Well, the Trump administration no longer has enough lawyers left to do its dirty work. Whoever hasn’t been purged for not being loyal enough or exited ahead of the purges has been asked to clean up a mess with extremely limited amounts of resources and manpower. To make things worse, Trump’s handpicked prosecutors keep being kicked out of court because Trump bypassed the appointment process essential to them remaining employed.

Then there’s the self-inflicted reputational damage Trump’s DOJ has done. The government, for the most part, is no longer granted the presumption of good faith. Courts across the land are not only aware this government isn’t acting in good faith, but they’re refusing to pretend it is, no matter how much copy-pasted boilerplate appears in DOJ filings.

Hundreds of adverse rulings have already been handed down. Hundreds more are on the horizon, especially now that the DOJ has admitted pretty much every arrest that took place in an immigration court was illegal.

It all adds up to the long tail of “flooding the zone.” If you can’t bail water fast enough, you’re going to drown. Here’s how this is working out for the DOJ now, as reported by Kyle Cheney for Politico:

In dozens of cases over the past several weeks, Justice Department lawyers have declined to push back on detainees’ claims that they’re owed a chance to make a case for their release. In those cases, the administration has simply agreed to provide a bond hearing, or even outright release, telling judges that officials “do not have an opposition argument to present” or saying they couldn’t cobble together enough information to mount a defense.

[…]

The new phenomenon is the latest manifestation of the extraordinary strain that the administration’s mass deportation effort — compounded by the mass detention of people who have lived for years without incident in the U.S. interior — has exacted on the justice system.

While ICE bathes in newly awarded billions, the problems its efforts have created are being attended to by a skeleton crew that can’t keep up with Trump’s rights-violating fire hose. That’s created some pretty gaudy numbers, which certainly isn’t a compliment.

Federal judges have ruled more than 7,000 times in recent months that ICE has illegally locked people up without — at the very least — a chance to prove they can live safely in the community.

That’s a lot. This administration is setting judicial records that hopefully will never be broken. It’s not just the government losing cases on the merits. Many of these losses are the result of the DOJ simply being unable to respond at all to legal challenges by people ICE has arrested, detained, or deported.

If there’s a silver lining in this bigoted war on non-white people, it’s everything listed above.
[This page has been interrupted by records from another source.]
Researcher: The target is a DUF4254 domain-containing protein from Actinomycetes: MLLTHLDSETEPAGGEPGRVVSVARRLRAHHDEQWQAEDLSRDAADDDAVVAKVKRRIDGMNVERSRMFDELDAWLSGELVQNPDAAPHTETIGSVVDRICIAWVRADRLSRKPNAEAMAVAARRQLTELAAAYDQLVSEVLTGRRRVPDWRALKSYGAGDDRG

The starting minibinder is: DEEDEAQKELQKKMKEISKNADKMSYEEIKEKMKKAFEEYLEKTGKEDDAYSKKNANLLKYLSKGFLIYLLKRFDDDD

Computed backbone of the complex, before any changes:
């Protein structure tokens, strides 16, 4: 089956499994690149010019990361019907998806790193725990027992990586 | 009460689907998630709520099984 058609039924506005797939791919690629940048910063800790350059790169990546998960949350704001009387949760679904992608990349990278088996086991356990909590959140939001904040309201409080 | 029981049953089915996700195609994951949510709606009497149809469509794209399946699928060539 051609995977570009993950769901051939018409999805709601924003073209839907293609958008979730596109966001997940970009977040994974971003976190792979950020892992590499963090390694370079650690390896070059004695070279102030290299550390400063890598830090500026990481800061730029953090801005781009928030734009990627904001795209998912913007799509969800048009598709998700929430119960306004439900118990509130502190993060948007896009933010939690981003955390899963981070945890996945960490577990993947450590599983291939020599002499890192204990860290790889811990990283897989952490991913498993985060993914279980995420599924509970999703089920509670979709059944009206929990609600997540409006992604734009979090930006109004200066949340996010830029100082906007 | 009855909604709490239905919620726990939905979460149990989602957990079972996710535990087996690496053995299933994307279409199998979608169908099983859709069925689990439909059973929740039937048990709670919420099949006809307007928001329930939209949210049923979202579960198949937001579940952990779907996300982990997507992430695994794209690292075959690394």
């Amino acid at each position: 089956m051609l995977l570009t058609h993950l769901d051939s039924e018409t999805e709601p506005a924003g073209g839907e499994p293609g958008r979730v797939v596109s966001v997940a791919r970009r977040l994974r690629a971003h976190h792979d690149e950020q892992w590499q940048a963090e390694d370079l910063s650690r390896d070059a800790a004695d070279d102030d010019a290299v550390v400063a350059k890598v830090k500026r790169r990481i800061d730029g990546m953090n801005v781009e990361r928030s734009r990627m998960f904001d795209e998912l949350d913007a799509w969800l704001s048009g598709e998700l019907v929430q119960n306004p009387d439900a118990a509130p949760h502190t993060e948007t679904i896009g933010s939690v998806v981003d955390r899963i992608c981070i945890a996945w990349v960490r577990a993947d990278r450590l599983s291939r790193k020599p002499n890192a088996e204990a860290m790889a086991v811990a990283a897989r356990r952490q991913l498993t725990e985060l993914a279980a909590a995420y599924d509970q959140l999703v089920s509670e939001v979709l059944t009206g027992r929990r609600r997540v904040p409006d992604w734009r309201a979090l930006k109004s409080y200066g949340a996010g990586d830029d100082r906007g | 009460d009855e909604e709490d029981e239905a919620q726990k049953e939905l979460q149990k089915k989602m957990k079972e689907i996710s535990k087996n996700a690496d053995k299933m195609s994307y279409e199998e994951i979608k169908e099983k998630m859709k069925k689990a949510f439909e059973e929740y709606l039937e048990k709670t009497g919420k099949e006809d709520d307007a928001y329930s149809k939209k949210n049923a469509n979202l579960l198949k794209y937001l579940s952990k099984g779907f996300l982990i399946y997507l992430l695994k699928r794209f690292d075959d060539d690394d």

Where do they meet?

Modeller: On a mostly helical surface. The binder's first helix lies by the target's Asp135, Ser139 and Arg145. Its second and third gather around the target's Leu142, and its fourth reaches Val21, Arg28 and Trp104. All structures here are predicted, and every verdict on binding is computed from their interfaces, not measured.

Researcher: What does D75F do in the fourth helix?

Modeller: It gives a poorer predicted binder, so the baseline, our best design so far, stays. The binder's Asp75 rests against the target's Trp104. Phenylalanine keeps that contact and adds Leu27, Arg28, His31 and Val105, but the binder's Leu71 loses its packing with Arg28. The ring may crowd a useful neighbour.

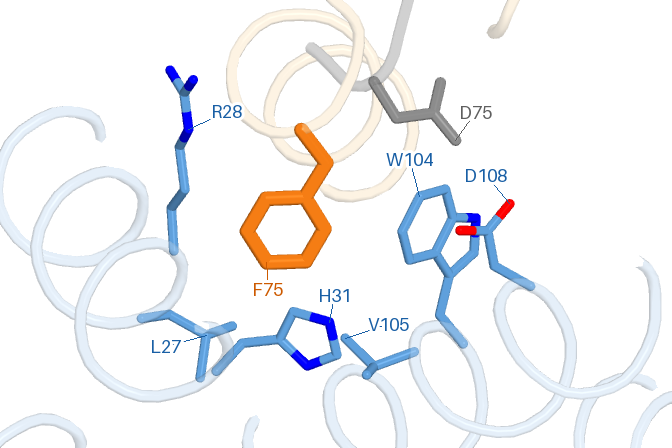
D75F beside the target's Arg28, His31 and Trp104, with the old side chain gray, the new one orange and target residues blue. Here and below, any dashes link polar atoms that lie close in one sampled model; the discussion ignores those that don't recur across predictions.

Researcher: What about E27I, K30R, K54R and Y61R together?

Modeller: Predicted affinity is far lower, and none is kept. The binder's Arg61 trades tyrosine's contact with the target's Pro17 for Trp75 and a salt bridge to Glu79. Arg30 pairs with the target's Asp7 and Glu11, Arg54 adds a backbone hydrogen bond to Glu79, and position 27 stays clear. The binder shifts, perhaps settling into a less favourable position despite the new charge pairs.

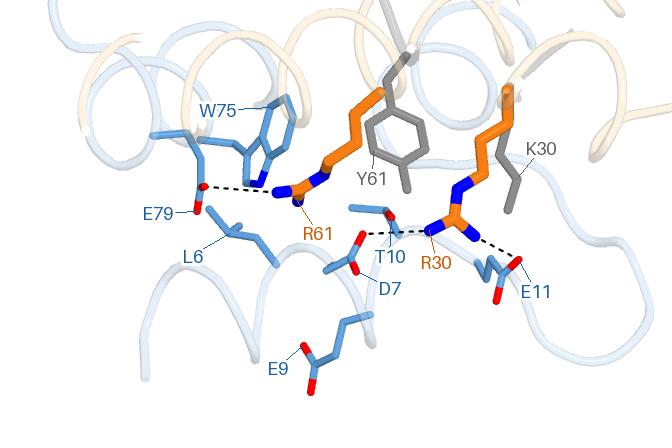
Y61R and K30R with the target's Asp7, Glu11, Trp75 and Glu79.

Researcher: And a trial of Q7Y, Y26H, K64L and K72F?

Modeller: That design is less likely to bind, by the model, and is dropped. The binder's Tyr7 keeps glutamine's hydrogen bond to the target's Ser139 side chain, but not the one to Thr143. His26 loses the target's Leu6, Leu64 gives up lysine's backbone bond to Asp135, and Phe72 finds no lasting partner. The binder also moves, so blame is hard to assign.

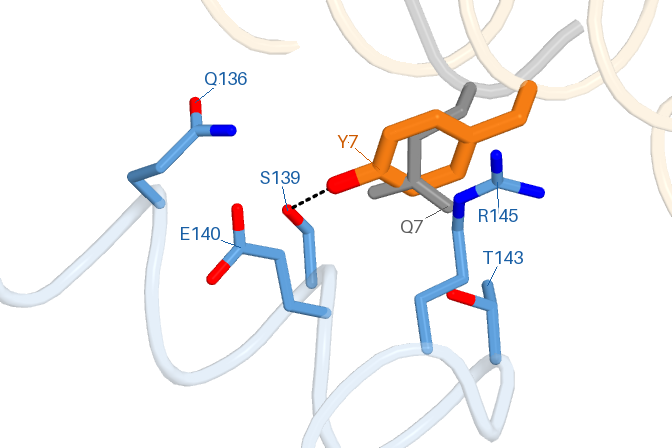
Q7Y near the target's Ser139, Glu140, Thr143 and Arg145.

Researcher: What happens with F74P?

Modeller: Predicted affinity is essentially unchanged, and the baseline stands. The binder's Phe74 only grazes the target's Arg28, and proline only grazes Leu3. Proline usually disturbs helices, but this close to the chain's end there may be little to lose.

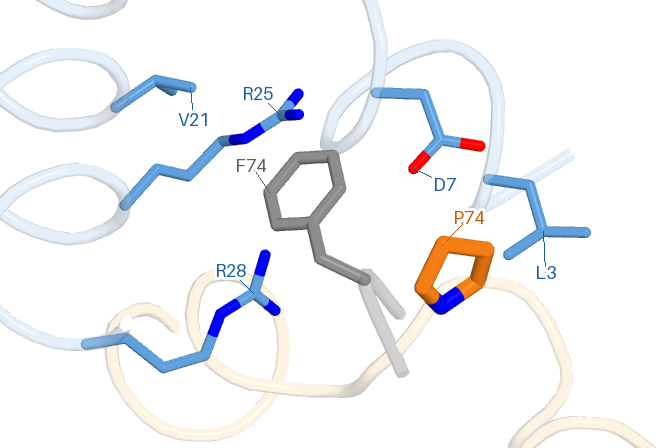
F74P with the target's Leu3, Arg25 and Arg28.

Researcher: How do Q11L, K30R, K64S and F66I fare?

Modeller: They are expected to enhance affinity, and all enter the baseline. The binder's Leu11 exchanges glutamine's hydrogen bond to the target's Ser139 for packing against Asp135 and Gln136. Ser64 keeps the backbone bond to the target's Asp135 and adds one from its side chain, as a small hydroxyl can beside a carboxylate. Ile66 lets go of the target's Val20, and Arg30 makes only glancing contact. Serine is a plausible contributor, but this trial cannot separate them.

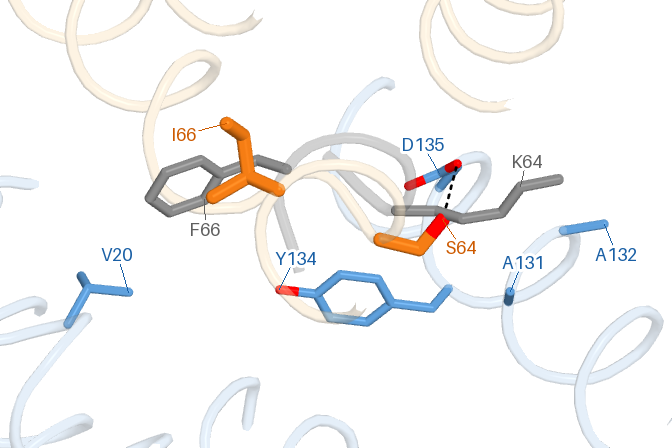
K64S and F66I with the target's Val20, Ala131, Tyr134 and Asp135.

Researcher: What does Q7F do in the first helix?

Trump’s administration may be evil and stupid in equal measures, but those aspects are being held in check by its inability or unwillingness to anticipate the natural side effects of sending wave after wave of masked goons into cities to kidnap anyone who looks a little bit foreign. The administration is a defective centrifuge that edges closer to disintegration with every rotation. What remains to be seen is who’s going to get hit with the majority of the shrapnel when it finally falls apart. We can only hope it’s the people that started it spinning in the first place.